▶ **EXTRACTED INFORMATION**:
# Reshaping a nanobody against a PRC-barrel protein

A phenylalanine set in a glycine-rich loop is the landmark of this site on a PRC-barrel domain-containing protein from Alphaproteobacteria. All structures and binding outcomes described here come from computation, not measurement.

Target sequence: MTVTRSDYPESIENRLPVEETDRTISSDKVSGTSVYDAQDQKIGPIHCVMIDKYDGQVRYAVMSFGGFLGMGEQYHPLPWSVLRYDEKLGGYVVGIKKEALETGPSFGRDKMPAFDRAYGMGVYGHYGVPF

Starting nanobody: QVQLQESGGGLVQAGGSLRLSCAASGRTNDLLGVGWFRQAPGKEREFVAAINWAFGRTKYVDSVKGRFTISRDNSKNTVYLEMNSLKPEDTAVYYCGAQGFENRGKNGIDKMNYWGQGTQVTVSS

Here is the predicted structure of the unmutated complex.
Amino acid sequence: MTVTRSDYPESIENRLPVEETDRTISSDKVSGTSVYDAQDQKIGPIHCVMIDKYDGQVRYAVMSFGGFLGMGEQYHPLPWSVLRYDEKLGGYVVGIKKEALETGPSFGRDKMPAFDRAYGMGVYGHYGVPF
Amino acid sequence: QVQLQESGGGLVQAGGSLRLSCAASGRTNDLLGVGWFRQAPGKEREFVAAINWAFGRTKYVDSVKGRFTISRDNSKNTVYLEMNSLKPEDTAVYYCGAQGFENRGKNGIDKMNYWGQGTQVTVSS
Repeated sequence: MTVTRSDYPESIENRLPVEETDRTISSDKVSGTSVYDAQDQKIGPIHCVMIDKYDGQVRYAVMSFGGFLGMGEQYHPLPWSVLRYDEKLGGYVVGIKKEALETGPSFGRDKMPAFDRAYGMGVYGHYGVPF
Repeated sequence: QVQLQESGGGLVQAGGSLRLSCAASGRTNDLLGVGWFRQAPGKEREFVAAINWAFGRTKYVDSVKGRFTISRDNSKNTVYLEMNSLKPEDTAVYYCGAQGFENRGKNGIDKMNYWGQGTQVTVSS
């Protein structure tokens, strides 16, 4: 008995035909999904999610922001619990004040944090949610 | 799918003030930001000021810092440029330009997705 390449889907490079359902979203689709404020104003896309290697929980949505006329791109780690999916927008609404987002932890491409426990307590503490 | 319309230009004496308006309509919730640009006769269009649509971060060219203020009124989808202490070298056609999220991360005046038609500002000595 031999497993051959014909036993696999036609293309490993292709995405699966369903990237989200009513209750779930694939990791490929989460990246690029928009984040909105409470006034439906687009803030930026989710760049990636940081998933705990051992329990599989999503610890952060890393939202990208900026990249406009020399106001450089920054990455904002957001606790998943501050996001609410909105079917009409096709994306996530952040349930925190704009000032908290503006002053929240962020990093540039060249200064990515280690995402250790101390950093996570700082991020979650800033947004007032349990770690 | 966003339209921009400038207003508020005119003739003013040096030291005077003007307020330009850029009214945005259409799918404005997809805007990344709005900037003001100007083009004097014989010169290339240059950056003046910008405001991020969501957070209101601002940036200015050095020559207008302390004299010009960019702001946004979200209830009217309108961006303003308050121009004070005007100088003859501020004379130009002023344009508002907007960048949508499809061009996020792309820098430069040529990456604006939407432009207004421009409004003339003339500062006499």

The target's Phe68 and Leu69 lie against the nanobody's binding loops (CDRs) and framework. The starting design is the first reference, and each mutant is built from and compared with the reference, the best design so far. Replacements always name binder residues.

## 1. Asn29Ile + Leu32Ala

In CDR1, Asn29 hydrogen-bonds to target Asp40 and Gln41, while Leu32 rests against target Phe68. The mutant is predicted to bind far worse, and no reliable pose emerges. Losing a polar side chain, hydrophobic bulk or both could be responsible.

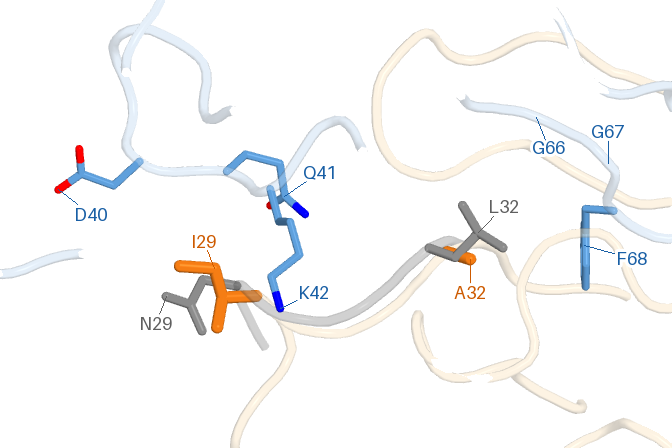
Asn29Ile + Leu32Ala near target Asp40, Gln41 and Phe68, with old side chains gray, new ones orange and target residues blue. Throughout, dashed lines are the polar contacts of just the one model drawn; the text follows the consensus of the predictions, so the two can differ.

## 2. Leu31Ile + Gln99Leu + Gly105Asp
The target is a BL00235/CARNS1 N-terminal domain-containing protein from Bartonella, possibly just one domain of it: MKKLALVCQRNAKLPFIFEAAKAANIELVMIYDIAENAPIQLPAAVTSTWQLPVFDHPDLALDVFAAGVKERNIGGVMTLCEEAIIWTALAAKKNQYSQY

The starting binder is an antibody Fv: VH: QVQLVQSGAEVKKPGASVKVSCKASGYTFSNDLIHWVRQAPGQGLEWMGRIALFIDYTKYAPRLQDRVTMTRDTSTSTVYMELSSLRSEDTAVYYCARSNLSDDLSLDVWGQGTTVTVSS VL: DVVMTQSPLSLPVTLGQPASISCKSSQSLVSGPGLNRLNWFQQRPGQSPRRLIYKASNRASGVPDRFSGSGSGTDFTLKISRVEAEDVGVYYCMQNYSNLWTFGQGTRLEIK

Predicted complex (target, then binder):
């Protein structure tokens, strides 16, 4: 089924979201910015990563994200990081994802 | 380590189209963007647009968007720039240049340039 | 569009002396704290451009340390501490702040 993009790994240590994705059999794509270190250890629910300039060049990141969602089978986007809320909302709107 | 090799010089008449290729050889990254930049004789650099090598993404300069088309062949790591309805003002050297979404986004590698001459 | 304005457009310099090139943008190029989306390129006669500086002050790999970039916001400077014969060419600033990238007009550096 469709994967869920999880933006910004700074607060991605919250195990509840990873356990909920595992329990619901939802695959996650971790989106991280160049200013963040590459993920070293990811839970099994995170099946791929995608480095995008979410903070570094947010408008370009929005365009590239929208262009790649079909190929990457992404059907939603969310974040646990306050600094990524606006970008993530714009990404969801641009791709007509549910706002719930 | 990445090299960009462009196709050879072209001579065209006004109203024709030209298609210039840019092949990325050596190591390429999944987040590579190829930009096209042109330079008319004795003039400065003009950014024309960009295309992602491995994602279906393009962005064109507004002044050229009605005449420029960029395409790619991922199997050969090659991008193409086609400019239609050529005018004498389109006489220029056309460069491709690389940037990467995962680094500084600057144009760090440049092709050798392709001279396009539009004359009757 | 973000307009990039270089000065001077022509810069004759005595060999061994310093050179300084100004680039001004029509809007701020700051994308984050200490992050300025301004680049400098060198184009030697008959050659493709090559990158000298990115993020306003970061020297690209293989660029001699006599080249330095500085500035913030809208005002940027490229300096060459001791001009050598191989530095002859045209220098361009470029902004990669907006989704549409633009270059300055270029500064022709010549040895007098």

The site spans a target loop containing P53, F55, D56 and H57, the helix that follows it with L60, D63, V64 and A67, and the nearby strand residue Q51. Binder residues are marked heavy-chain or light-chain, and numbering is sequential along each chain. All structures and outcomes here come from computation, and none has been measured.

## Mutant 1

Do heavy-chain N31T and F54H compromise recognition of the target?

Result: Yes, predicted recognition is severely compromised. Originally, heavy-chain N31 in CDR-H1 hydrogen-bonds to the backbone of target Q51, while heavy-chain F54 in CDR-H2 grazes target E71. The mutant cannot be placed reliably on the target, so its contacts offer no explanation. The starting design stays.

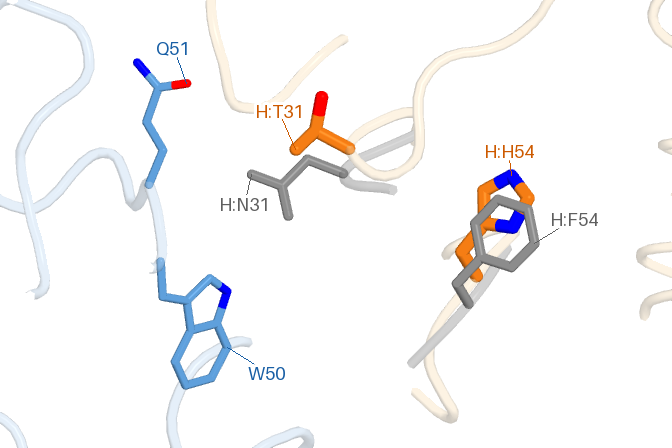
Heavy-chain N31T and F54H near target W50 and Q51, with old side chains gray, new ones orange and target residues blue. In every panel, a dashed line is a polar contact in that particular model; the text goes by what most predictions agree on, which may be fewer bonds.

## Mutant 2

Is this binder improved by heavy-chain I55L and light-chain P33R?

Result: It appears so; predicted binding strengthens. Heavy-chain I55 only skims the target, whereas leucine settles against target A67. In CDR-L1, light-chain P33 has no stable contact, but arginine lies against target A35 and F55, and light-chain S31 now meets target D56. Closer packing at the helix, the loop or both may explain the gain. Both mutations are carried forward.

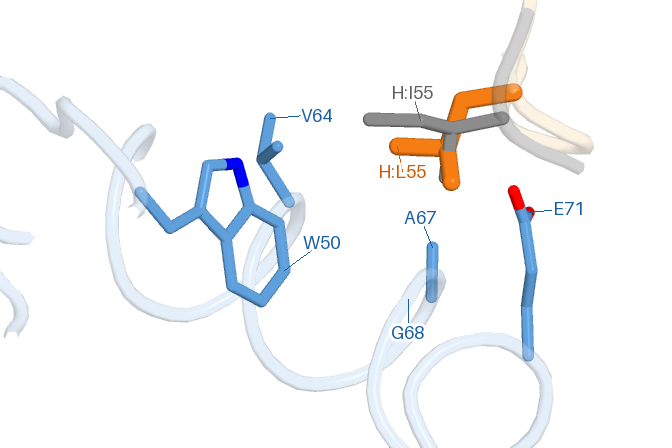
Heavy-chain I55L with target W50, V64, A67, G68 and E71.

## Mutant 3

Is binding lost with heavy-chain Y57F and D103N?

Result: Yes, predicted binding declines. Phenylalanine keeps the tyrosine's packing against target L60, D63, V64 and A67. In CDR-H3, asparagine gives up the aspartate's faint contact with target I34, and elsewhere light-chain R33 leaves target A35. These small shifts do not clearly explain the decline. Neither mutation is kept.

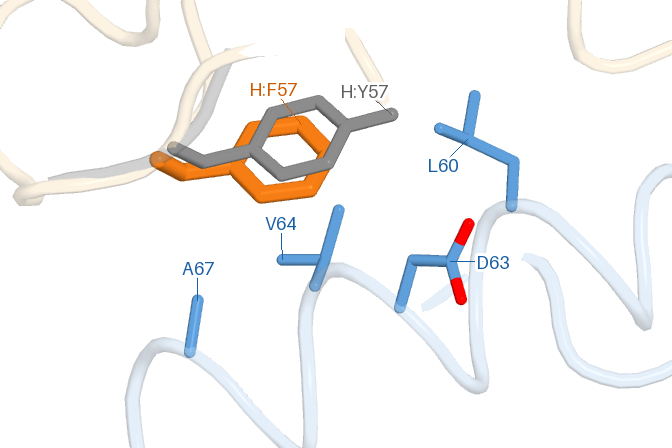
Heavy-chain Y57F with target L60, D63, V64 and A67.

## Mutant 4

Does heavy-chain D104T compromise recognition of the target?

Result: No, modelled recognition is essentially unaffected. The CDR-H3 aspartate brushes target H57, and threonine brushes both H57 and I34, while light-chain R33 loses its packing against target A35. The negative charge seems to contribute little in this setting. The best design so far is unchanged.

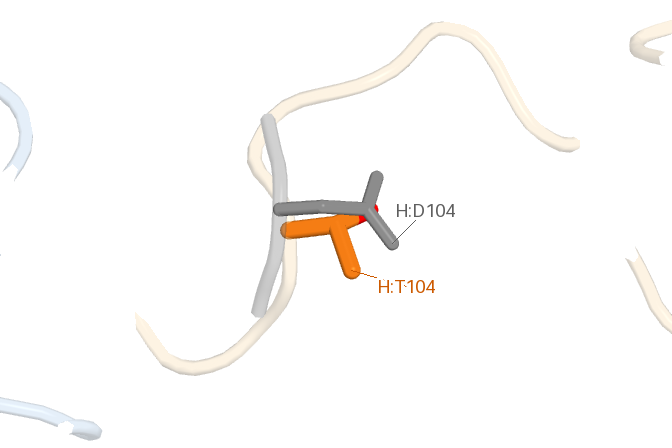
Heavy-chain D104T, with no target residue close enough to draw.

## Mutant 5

▶ **WHAT IS REQUIRED**:
In the listing above, find the line containing "## Mutant 1". Output it and every line after it up to and including the line containing "Is binding lost", exactly, but skip the pictures.

▶ **ANSWER BELOW**:
## Mutant 1

Do heavy-chain N31T and F54H compromise recognition of the target?

Result: Yes, predicted recognition is severely compromised. Originally, heavy-chain N31 in CDR-H1 hydrogen-bonds to the backbone of target Q51, while heavy-chain F54 in CDR-H2 grazes target E71. The mutant cannot be placed reliably on the target, so its contacts offer no explanation. The starting design stays.

Heavy-chain N31T and F54H near target W50 and Q51, with old side chains gray, new ones orange and target residues blue. In every panel, a dashed line is a polar contact in that particular model; the text goes by what most predictions agree on, which may be fewer bonds.

## Mutant 2

Is this binder improved by heavy-chain I55L and light-chain P33R?

Result: It appears so; predicted binding strengthens. Heavy-chain I55 only skims the target, whereas leucine settles against target A67. In CDR-L1, light-chain P33 has no stable contact, but arginine lies against target A35 and F55, and light-chain S31 now meets target D56. Closer packing at the helix, the loop or both may explain the gain. Both mutations are carried forward.

Heavy-chain I55L with target W50, V64, A67, G68 and E71.

## Mutant 3

Is binding lost with heavy-chain Y57F and D103N?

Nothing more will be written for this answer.